今回は上野・本郷地区を中心に、このような細やかな東京の地形を実際に歩いて体感し、同時に、こうした地形を人々がどのように利用してきたのかを考察します。
案内者
- 田村茂樹(京都大学修士(理学))
- 中村真介(農学研究科)
座学の概要
- 日時
2010年3月11日(木)
- 場所
- 参加者
野外実習の概要
- 日時
2010年3月29日(月)
- 場所
- 参加者
- 行程
報告
「第53回 東京の地形を散歩する−上野・本郷を中心に−」の続き
総合図書館の屋上
屋上からさらに塔のようなものを登ります。
塔の中のらせん階段。これがまた狭い!
塔の上に設置されていた三等三角点
昭和初期の地形図ではこの三角点の標高が23.0mだったことを考えると、どうやら三角点が設置されたところに後から図書館が建設され、三角点自体が嵩上げされてしまったようです。
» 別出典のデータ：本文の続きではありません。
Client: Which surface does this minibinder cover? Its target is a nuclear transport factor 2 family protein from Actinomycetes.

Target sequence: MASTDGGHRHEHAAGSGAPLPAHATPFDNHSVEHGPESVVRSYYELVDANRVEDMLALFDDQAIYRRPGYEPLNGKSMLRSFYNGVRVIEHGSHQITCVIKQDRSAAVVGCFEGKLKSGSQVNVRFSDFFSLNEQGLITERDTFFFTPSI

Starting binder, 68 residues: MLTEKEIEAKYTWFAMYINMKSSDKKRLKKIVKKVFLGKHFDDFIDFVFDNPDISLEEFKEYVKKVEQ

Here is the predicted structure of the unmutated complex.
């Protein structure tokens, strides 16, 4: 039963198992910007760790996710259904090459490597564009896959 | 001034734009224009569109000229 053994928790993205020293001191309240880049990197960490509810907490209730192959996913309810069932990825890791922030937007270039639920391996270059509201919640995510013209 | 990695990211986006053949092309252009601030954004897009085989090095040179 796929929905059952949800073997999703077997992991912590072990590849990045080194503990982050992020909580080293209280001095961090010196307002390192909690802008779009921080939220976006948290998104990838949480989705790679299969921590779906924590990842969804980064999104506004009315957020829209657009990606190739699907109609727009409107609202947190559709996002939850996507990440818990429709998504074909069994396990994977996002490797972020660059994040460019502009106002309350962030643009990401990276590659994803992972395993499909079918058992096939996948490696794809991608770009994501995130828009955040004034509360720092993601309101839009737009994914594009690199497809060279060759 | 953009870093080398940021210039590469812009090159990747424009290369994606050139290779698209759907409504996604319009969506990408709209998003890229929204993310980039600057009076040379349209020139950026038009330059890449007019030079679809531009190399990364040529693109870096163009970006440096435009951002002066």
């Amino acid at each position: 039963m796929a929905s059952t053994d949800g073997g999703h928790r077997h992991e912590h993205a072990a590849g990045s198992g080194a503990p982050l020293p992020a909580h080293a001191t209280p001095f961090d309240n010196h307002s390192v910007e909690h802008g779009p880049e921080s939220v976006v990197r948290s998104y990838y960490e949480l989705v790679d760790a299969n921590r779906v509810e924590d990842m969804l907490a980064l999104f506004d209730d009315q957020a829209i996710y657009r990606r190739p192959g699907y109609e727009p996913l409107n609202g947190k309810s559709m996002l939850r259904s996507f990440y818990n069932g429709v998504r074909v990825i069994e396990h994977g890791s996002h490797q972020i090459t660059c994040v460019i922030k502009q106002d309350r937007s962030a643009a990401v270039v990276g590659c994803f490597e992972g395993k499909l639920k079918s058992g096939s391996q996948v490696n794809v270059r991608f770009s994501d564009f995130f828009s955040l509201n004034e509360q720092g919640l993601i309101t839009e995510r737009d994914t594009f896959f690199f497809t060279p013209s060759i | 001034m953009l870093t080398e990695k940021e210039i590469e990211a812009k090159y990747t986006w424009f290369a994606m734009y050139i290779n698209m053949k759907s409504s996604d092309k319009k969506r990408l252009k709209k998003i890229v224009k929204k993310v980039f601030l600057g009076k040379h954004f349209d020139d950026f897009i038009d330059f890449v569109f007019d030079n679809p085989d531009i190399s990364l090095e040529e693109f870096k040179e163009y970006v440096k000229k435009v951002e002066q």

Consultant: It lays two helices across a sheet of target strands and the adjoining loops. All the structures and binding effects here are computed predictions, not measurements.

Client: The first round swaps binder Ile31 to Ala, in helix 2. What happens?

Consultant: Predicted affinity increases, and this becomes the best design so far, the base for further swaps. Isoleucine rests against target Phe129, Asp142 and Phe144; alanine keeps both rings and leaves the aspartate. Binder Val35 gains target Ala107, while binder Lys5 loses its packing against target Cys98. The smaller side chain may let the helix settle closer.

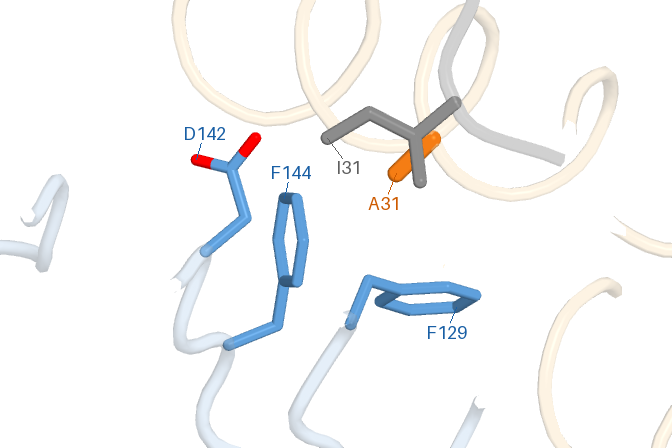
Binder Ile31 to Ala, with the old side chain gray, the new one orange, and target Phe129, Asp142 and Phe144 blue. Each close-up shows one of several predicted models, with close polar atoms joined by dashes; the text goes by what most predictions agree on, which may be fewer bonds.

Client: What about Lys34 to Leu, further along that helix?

東京大学を後に、東大前駅から東京メトロ南北線に乗り込んで隣の後楽園駅に向かいます。
後楽園駅の南北線ホームは地下37.5mに位置し、東京メトロの駅では最も深い所に位置しています。ところが同じ後楽園駅でも、東京メトロ丸ノ内線のホームは地上3.5mに位置しており、地下鉄のホーム同士での最大の高度差を記録しています。
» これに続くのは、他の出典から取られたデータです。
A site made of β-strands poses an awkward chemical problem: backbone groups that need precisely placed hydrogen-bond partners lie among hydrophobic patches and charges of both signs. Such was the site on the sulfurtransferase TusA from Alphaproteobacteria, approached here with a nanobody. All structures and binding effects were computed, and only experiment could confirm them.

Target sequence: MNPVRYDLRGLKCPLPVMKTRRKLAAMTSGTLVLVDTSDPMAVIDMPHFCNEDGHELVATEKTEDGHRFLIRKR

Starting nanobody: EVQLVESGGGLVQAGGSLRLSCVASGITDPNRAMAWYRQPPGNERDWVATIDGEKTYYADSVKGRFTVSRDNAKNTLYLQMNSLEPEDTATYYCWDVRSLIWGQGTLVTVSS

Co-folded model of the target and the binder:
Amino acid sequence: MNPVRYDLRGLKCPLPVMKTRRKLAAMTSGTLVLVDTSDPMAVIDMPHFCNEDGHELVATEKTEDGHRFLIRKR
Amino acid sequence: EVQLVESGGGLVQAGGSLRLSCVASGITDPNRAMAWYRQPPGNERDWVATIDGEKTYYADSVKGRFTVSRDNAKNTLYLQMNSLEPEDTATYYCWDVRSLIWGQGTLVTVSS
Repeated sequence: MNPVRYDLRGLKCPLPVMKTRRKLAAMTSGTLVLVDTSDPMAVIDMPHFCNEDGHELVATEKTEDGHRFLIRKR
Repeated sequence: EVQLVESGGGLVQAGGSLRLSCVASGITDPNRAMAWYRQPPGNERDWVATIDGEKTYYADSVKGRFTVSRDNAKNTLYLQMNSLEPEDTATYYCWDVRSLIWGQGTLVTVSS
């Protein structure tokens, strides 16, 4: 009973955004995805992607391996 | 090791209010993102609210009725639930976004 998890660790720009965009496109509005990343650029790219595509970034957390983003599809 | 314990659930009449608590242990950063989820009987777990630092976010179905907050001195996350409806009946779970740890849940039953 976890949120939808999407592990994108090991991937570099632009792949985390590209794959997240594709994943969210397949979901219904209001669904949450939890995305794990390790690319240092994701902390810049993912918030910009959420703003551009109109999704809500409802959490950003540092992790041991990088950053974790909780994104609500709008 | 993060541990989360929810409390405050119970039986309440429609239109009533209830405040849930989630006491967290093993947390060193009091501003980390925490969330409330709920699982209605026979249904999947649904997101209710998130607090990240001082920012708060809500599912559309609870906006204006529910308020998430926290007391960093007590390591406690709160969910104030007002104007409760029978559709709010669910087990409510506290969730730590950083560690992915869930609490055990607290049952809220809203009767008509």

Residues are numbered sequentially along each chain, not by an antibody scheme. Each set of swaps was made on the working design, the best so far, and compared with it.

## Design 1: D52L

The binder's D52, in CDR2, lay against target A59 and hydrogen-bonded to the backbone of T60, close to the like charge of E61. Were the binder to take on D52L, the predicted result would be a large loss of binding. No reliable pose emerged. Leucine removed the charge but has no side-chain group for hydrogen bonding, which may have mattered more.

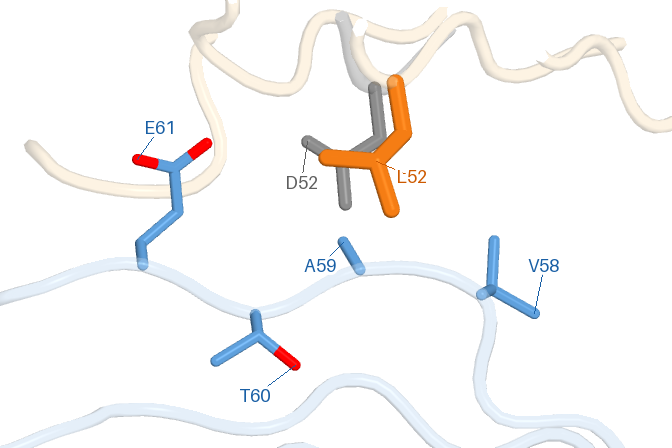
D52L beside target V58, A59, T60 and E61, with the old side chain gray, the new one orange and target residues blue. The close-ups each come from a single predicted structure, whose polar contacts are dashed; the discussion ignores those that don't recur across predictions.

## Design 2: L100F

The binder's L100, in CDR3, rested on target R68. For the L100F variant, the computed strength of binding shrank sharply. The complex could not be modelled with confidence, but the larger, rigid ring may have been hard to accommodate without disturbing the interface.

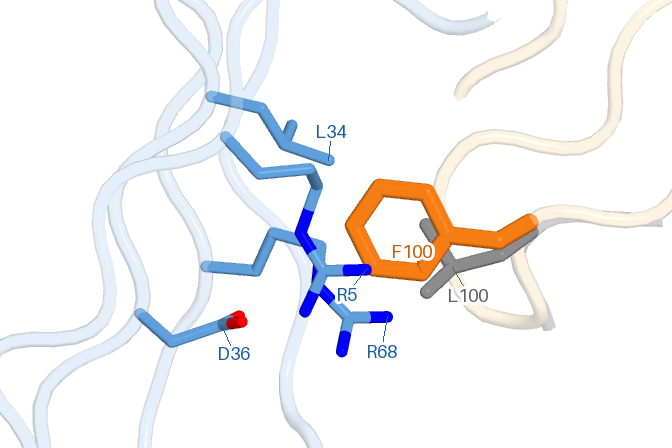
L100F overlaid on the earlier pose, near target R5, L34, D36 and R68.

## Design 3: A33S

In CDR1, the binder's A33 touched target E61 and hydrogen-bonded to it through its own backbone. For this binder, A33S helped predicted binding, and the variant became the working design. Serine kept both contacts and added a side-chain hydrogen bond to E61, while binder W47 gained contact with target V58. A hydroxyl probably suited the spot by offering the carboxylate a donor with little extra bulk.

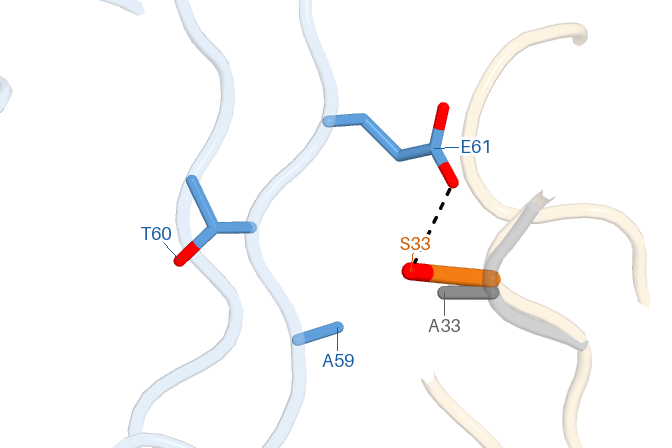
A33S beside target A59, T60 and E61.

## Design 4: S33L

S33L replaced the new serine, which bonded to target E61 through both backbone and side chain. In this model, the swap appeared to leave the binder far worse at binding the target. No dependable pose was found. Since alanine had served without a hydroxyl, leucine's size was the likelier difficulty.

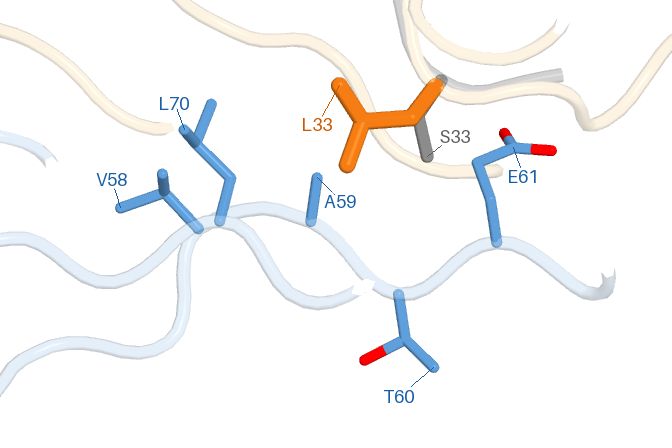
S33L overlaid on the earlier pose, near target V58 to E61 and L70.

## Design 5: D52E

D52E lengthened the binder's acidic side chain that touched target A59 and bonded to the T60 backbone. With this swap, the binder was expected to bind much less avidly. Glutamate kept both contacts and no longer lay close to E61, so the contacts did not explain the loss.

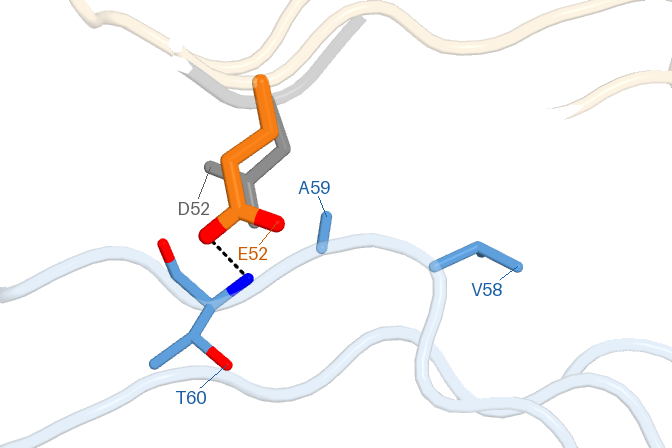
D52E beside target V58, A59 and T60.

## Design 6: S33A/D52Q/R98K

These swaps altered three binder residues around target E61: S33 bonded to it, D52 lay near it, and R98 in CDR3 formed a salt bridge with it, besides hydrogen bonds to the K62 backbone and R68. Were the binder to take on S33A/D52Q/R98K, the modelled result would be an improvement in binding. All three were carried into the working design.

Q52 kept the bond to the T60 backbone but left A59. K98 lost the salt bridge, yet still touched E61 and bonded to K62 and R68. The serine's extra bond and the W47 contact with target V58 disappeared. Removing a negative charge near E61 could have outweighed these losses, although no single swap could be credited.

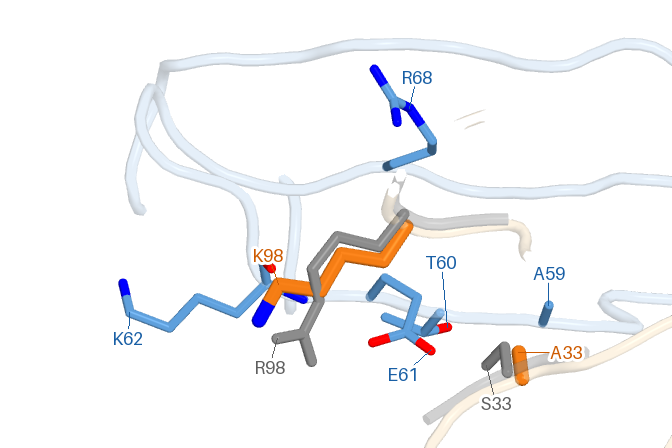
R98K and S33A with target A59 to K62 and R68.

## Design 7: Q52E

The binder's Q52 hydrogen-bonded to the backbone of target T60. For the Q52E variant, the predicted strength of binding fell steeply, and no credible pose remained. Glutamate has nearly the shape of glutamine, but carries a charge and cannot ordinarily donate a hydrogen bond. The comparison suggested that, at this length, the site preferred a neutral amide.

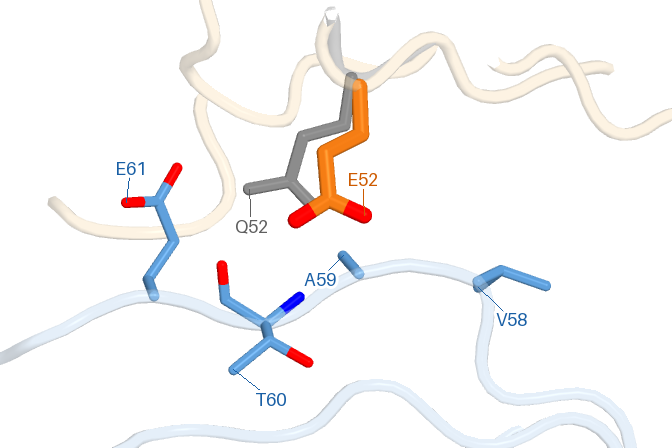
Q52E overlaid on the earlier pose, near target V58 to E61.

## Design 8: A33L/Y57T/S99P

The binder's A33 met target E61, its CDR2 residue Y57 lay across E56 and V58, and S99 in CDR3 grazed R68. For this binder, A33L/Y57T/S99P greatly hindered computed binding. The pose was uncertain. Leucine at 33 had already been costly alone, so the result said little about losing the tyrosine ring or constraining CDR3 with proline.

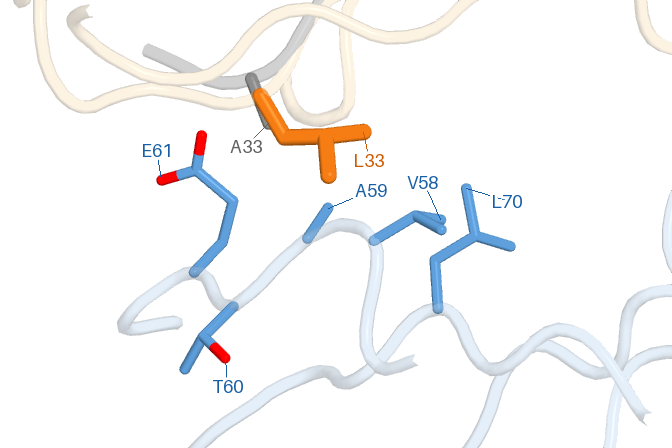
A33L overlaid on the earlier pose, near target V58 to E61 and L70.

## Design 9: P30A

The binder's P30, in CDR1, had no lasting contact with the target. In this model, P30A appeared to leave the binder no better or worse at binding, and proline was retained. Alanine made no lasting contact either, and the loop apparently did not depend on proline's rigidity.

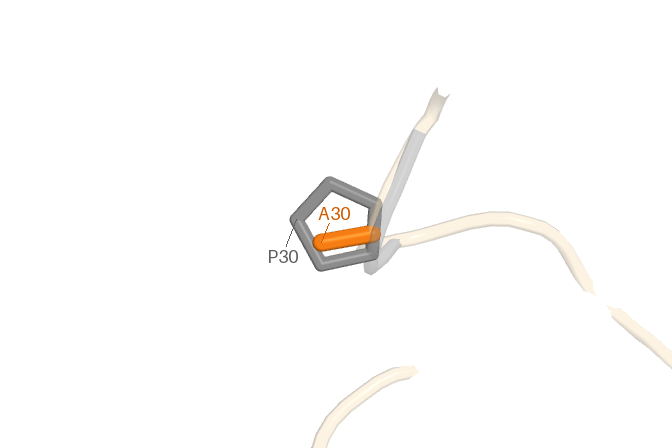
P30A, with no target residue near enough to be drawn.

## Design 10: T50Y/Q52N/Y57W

これは、後楽園駅が谷底低地に立地していて、南北線が谷沿いにその地下を通るのに対し、丸ノ内線は台地のごく浅い所を通るから谷底低地では地上に顔を出してしまうためです。
東京メトロ後楽園駅の丸ノ内線ホーム。奥のトンネルから本郷台地の地下に潜ります。
後楽園駅から丸ノ内線に乗って3駅、淡路町駅で降ります。この辺りは本郷台地の突端に当たり、駿河台と呼ばれています。
明治大学や日本大学など、数多くの大学が立地するこの辺りには急な坂が多く、これを上ると神田川に出ます。堤防でもないのに坂を上ると川に出るとはおかしな話ですが、これは江戸時代に、駿河台を本郷台地から切り取るように神田川が開削されたためです。
聖橋から眺める神田川。右は中央線の御茶ノ水駅。中央で川を渡っているのは東京メトロ丸ノ内線。丸ノ内線は本郷台地のごく浅い所を通るため、開削された神田川を渡る際一瞬地上に顔を出します
聖橋にて本日の行程は終了。御茶ノ水駅周辺で打ち上げ、めいめい帰路に着きました。
今回の集合写真は、上野公園の桜を背景に
〔謝辞〕三角点探訪に当たっては、東京大学総合図書館のみなさまに大変お世話になりました。ここに記して、御礼申し上げます。